Start of Block

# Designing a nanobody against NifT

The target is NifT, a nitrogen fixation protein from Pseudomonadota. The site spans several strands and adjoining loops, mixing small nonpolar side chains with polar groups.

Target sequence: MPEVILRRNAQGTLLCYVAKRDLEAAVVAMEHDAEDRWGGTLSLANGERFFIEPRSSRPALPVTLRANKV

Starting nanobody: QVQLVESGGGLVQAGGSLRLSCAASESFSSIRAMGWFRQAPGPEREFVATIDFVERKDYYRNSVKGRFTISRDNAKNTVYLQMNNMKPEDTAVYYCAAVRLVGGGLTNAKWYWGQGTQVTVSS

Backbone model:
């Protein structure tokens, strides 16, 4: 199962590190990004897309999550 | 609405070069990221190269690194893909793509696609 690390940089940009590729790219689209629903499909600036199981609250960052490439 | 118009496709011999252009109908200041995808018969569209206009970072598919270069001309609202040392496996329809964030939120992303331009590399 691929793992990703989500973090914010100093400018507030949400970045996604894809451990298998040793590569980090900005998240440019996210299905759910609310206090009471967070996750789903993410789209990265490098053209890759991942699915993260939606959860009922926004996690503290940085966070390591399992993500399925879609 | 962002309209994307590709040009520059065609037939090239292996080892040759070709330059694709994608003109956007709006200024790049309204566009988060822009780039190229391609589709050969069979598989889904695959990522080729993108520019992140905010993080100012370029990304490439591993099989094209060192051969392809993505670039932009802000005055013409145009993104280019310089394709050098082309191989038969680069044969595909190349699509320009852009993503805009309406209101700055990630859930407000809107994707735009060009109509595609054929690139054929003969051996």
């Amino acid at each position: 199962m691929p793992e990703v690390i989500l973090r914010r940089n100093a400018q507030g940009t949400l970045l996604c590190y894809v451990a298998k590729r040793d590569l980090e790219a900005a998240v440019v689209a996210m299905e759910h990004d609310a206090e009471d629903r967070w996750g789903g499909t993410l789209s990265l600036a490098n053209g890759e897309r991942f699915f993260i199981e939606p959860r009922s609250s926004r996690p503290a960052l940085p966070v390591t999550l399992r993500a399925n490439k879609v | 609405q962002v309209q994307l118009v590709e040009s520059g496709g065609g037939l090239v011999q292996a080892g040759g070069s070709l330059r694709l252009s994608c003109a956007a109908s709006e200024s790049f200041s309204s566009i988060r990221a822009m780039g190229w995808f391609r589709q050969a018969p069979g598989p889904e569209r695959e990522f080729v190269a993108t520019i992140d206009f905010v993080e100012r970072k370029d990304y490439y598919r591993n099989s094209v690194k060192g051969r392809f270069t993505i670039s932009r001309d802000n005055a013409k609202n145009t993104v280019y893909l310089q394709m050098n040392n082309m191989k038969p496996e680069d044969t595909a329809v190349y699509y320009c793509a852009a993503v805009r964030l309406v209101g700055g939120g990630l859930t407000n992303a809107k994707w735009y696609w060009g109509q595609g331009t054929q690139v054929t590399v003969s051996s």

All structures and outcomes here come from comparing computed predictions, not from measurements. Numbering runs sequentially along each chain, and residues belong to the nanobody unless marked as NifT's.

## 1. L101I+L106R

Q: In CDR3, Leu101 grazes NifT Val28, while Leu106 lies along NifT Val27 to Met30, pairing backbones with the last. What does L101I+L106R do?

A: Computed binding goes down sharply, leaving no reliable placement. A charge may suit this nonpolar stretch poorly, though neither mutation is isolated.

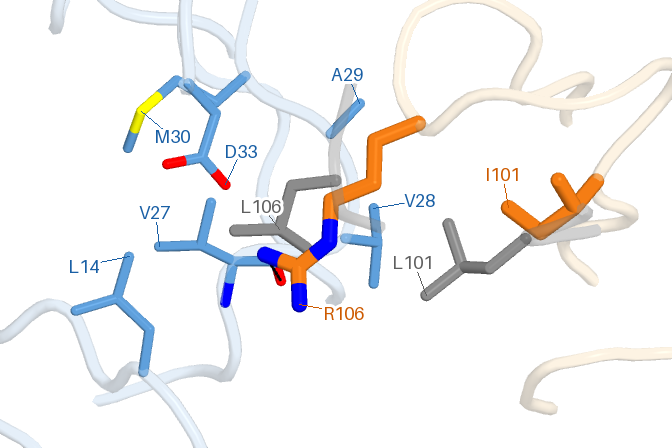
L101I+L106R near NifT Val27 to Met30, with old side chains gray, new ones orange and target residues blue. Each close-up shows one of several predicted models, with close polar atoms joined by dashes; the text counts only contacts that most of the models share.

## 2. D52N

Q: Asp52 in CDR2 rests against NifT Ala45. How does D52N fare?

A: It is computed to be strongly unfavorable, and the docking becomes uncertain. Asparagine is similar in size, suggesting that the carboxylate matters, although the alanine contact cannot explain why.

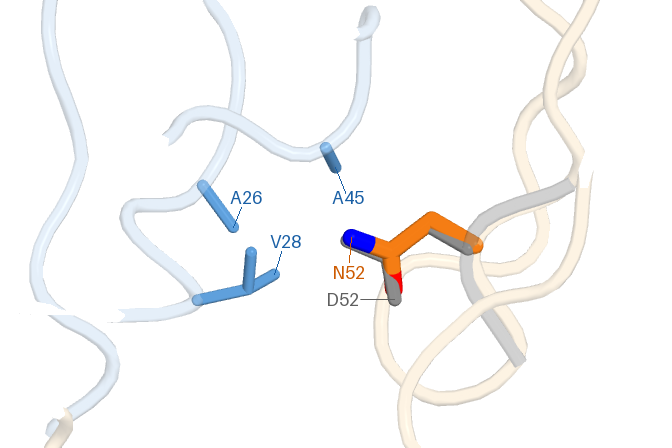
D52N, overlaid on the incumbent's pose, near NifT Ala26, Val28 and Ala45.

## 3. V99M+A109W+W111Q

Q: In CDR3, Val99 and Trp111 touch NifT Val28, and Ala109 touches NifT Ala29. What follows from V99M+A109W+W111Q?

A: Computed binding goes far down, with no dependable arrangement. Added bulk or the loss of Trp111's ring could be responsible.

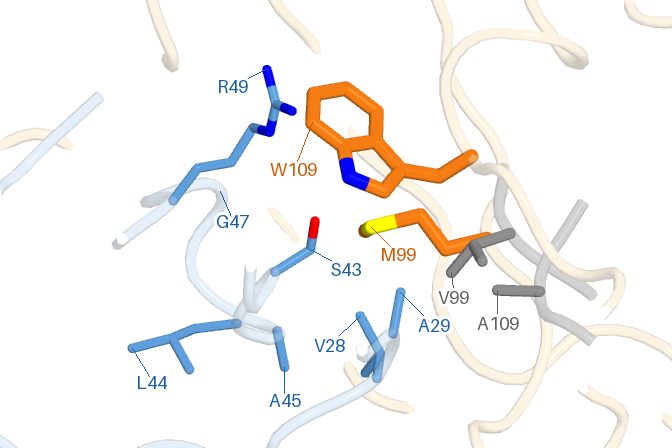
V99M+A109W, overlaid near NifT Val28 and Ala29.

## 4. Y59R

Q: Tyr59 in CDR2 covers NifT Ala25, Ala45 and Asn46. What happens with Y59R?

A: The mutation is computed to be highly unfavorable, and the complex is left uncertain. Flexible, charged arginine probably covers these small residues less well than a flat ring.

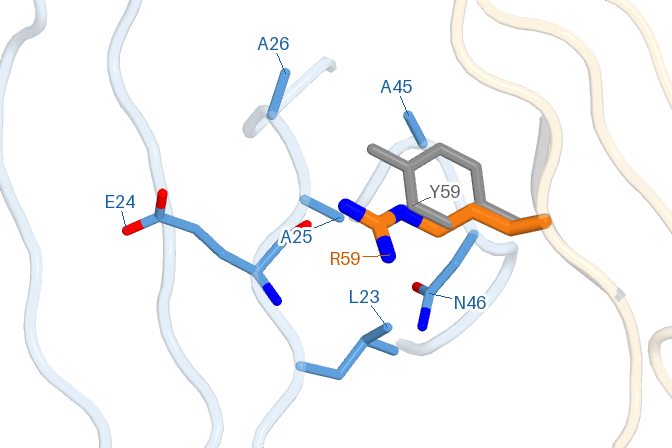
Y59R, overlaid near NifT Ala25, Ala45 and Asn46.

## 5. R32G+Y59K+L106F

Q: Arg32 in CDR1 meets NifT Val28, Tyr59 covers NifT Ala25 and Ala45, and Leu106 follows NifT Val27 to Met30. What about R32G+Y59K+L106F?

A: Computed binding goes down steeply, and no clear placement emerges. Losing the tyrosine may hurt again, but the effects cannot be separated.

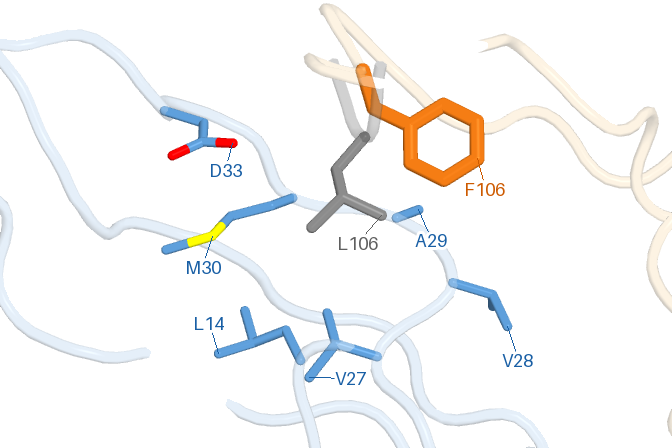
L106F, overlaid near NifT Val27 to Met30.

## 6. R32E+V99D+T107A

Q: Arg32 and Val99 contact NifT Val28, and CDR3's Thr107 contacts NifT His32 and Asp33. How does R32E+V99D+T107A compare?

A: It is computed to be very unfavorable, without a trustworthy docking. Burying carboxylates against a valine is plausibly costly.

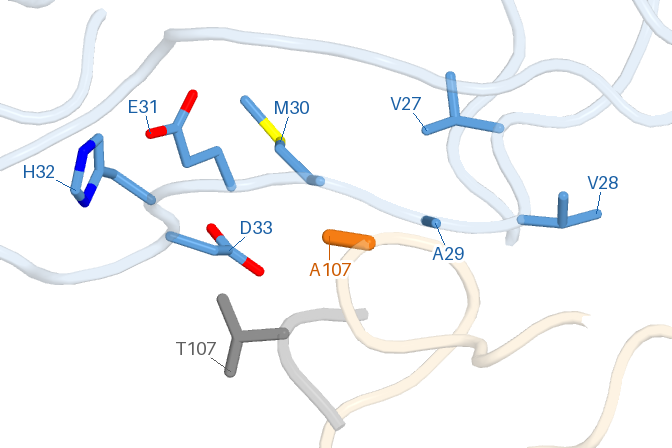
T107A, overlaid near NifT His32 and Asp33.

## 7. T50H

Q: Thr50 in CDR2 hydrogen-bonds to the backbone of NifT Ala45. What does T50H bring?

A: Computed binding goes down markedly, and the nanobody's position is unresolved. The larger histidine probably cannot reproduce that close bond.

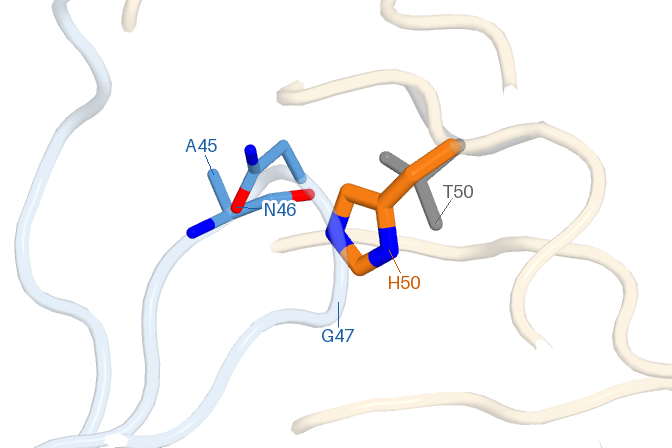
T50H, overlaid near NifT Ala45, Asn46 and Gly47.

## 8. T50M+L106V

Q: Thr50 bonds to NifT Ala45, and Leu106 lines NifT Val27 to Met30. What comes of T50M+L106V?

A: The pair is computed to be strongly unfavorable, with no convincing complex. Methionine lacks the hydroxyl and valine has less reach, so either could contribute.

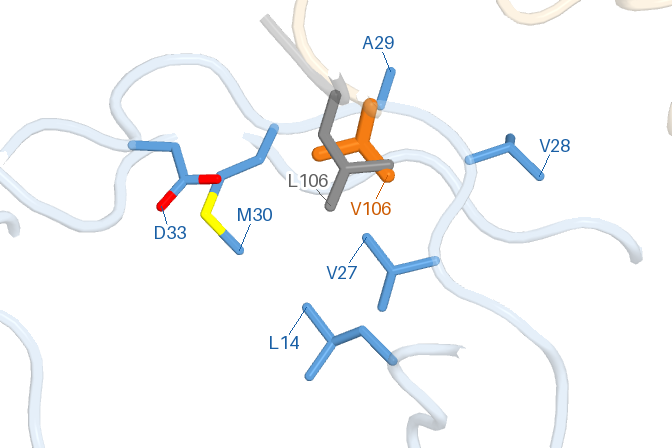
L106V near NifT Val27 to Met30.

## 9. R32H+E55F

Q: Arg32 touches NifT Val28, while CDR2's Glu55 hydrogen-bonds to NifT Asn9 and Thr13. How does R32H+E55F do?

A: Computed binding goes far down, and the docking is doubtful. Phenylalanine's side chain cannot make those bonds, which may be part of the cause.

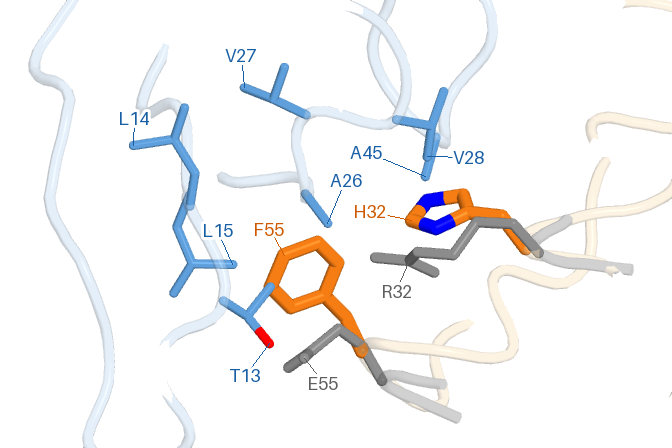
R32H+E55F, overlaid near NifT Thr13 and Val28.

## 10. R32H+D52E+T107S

End of Block

**Goal of the exercise**
Find and copy every line in the entries above where the string "position" occurs.

**Output for this task**
């Amino acid at each position: 199962m691929p793992e990703v690390i989500l973090r914010r940089n100093a400018q507030g940009t949400l970045l996604c590190y894809v451990a298998k590729r040793d590569l980090e790219a900005a998240v440019v689209a996210m299905e759910h990004d609310a206090e009471d629903r967070w996750g789903g499909t993410l789209s990265l600036a490098n053209g890759e897309r991942f699915f993260i199981e939606p959860r009922s609250s926004r996690p503290a960052l940085p966070v390591t999550l399992r993500a399925n490439k879609v | 609405q962002v309209q994307l118009v590709e040009s520059g496709g065609g037939l090239v011999q292996a080892g040759g070069s070709l330059r694709l252009s994608c003109a956007a109908s709006e200024s790049f200041s309204s566009i988060r990221a822009m780039g190229w995808f391609r589709q050969a018969p069979g598989p889904e569209r695959e990522f080729v190269a993108t520019i992140d206009f905010v993080e100012r970072k370029d990304y490439y598919r591993n099989s094209v690194k060192g051969r392809f270069t993505i670039s932009r001309d802000n005055a013409k609202n145009t993104v280019y893909l310089q394709m050098n040392n082309m191989k038969p496996e680069d044969t595909a329809v190349y699509y320009c793509a852009a993503v805009r964030l309406v209101g700055g939120g990630l859930t407000n992303a809107k994707w735009y696609w060009g109509q595609g331009t054929q690139v054929t590399v003969s051996s």
A: Computed binding goes down markedly, and the nanobody's position is unresolved. The larger histidine probably cannot reproduce that close bond.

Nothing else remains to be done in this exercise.